Colombia no está simplemente en una coyuntura electoral. Está en una encrucijada moral, política y social donde el ciudadano comienza —por fin— a cuestionar lo que antes aceptaba sin análisis.
Hoy, a pocos días de una decisión crucial, no hay claridad absoluta sobre por quién votar. Y eso no es debilidad, es conciencia. Porque quien piensa, duda. Y quien duda, difícilmente cae en el fanatismo.
En su momento, muchos ciudadanos respaldaron propuestas de cambio representadas por figuras como Gustavo Petro, incluso desde movimientos como el Pacto Histórico. Se creyó en una transformación real, en una política más cercana a la gente, en una ruptura con las viejas prácticas. Sin embargo, la realidad ha mostrado otra cara: un país con tensiones crecientes en la salud, incertidumbre en la seguridad, desgaste institucional y señales contradictorias frente a quienes generan empleo y desarrollo.
Pero el problema no es solo el gobierno actual. También lo es la forma en que la política se reconfigura sin principios.
El caso de Amparo Hernández es una muestra clara de esa incoherencia que hoy genera desconfianza. Haber sido parte del Pacto Histórico, apoyar un proyecto político, y ahora aparecer junto a Paloma Valencia, representante de una línea ideológica completamente distinta, plantea preguntas inevitables:
¿Qué cambió realmente?
¿Qué no le gustó del gobierno que apoyó?
¿Hubo una ruptura por principios o un simple reacomodo estratégico?
O peor aún:
¿Estamos frente a una política que no responde a convicciones, sino a la necesidad de mantenerse vigente dentro de un poder efímero?
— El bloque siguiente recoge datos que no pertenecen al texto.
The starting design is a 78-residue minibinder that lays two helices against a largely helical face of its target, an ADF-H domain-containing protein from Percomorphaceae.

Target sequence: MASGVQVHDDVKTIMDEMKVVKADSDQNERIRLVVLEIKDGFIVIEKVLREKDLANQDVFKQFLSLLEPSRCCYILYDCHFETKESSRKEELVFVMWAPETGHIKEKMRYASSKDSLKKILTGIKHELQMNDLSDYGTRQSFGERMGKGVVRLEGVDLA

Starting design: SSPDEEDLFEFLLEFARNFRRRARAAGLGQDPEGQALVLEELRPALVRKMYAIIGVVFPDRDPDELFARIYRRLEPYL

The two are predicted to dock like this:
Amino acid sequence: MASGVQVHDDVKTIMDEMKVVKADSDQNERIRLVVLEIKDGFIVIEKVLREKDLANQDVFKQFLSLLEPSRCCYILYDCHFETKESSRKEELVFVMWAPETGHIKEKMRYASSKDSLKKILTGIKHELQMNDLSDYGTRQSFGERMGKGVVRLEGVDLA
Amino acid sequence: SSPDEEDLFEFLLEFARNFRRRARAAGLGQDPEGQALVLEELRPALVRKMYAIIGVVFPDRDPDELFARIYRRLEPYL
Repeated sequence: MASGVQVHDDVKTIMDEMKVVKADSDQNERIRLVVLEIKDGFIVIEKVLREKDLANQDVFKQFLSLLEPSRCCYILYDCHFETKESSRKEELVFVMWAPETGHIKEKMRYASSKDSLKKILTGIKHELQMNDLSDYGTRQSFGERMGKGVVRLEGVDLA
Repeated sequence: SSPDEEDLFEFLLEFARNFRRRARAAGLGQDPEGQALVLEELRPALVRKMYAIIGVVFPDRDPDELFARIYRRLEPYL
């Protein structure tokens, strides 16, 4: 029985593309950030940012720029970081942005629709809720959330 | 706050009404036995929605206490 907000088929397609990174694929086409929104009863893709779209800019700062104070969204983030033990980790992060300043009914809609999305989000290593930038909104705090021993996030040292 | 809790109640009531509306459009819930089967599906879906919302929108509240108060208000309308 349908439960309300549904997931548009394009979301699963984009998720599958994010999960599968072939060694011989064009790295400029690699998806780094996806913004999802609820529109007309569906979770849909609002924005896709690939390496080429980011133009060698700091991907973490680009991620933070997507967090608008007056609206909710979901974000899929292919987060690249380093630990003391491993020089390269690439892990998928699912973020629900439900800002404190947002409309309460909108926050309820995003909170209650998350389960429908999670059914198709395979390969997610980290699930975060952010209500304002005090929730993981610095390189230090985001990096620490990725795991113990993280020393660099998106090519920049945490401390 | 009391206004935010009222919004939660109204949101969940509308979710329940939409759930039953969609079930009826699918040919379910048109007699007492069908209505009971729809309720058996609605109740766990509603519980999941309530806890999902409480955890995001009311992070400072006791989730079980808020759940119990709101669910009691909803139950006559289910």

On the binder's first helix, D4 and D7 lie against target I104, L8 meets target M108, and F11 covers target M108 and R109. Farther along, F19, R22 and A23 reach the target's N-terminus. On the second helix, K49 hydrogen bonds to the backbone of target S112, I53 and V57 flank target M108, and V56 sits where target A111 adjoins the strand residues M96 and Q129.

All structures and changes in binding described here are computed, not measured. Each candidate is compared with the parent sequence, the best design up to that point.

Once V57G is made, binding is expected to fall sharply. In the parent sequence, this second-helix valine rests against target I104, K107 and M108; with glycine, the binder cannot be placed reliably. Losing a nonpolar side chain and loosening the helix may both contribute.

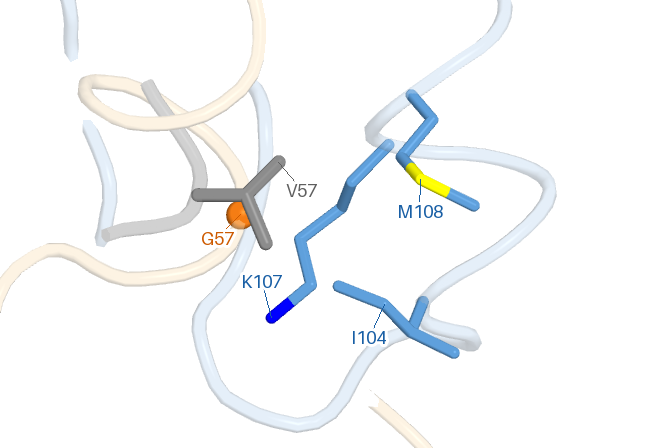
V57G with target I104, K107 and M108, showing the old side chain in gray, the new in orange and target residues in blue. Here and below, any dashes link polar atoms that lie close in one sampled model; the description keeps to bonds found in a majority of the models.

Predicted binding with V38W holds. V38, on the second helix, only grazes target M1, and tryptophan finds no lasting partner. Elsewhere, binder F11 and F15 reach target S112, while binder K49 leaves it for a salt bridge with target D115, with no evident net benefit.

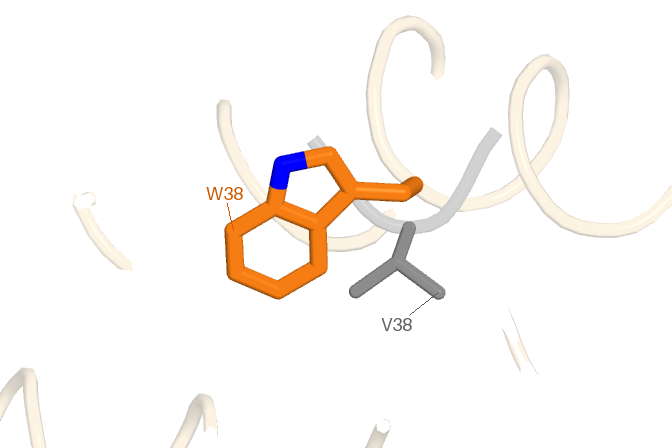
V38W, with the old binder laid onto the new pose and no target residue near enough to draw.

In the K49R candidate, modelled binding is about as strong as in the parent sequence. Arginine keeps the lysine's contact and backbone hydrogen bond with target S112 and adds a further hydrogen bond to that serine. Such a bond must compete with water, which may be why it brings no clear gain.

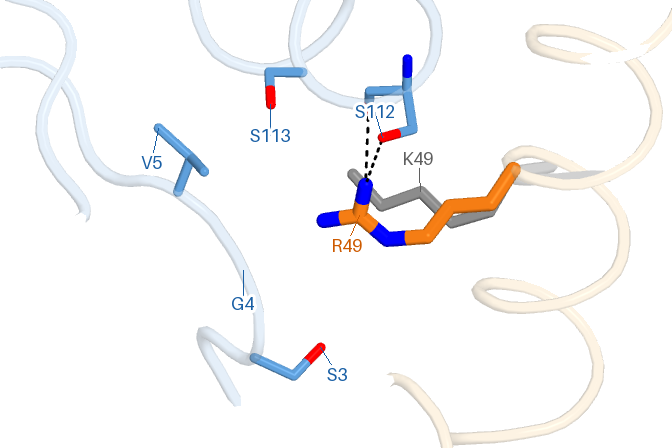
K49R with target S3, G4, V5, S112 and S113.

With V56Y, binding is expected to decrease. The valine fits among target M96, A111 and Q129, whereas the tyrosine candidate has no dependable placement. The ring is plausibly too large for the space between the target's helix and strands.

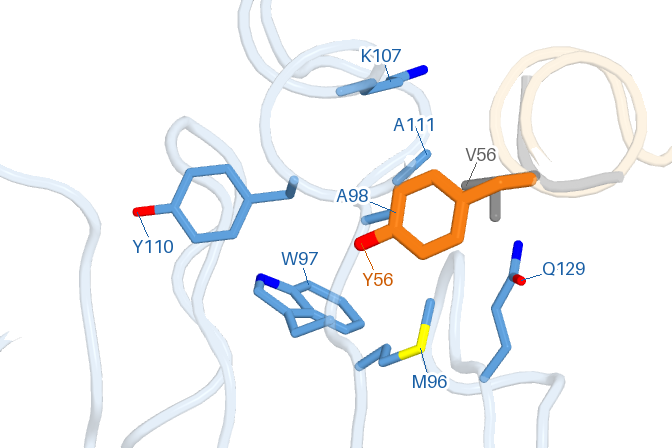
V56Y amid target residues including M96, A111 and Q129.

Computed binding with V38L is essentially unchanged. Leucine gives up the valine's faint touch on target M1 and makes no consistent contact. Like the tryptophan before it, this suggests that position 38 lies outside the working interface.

Porque cuando los discursos cambian con tanta facilidad, lo que se debilita no es una ideología, es la credibilidad.
Y si a esto se le suma la mezcla entre fanatismo religioso y política, el escenario se vuelve aún más delicado.
Cuando la fe —que debería ser un espacio íntimo y espiritual— se convierte en herramienta de influencia política, se crea un cóctel peligroso que distorsiona la conciencia colectiva, manipula emociones y limita la capacidad crítica del ciudadano.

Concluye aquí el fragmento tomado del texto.